Dataset excerpts:
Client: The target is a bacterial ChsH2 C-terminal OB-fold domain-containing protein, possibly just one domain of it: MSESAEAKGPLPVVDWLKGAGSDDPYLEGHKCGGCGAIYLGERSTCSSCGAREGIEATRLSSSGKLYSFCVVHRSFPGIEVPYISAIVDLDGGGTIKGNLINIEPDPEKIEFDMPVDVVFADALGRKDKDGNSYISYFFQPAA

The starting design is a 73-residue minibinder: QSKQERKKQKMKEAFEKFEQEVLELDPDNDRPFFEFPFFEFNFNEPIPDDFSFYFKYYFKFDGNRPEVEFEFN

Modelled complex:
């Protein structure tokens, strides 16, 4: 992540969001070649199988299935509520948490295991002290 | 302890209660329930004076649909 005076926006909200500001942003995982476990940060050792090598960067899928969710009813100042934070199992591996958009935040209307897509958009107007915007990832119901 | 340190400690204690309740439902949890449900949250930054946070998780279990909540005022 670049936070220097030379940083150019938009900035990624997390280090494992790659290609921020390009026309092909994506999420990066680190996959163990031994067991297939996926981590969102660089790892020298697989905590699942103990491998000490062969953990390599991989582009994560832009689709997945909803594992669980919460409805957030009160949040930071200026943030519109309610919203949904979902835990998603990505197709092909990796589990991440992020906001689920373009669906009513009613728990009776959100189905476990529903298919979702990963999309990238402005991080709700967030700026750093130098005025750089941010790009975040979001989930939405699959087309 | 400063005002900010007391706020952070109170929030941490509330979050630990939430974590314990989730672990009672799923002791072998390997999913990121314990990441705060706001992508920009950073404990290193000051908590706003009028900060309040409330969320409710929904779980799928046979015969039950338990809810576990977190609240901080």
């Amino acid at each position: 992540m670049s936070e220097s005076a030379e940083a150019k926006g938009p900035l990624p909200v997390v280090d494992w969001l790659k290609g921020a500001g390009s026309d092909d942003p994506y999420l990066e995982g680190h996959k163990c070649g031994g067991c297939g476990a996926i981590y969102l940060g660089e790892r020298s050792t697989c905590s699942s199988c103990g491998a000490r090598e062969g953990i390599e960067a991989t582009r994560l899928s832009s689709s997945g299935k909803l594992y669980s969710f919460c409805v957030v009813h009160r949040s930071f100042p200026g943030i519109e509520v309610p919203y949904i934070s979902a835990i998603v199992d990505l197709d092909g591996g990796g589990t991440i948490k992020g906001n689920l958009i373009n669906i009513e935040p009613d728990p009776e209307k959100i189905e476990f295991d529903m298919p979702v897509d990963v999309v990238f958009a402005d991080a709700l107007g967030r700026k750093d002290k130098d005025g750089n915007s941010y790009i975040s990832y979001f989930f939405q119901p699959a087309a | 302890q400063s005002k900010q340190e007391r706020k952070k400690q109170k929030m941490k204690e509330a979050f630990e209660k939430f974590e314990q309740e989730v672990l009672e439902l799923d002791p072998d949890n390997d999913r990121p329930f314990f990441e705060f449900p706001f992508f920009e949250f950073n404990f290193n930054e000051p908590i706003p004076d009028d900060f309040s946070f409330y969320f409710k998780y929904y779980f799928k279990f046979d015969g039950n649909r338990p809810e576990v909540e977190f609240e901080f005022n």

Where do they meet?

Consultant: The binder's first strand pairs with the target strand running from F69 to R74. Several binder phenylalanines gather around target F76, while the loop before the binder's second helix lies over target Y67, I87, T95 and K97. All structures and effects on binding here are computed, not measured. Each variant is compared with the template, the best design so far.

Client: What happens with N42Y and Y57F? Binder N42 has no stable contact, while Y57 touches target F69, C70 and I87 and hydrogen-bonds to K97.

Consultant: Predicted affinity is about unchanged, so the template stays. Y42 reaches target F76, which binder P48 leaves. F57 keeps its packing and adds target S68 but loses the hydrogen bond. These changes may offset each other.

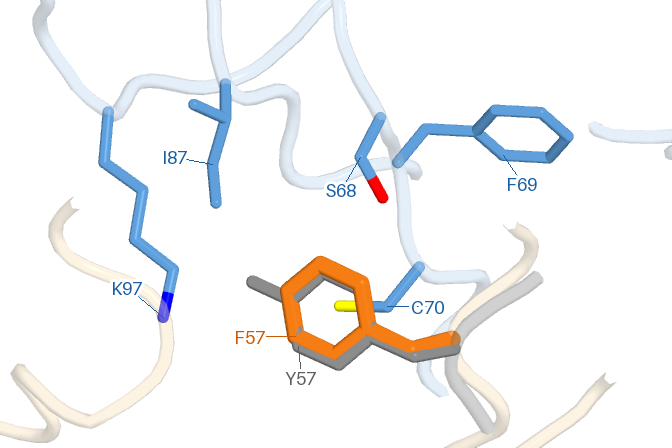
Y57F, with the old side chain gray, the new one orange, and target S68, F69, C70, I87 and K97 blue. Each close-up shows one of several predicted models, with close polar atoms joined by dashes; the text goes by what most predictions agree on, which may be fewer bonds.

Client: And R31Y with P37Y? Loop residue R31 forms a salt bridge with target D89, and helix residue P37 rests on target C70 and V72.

→ **EXERCISE INSTRUCTIONS**: Show every line in the entries where the string "residue" occurs.

→ **WRITTEN SOLUTION**:
The starting design is a 73-residue minibinder: QSKQERKKQKMKEAFEKFEQEVLELDPDNDRPFFEFPFFEFNFNEPIPDDFSFYFKYYFKFDGNRPEVEFEFN
Client: And R31Y with P37Y? Loop residue R31 forms a salt bridge with target D89, and helix residue P37 rests on target C70 and V72.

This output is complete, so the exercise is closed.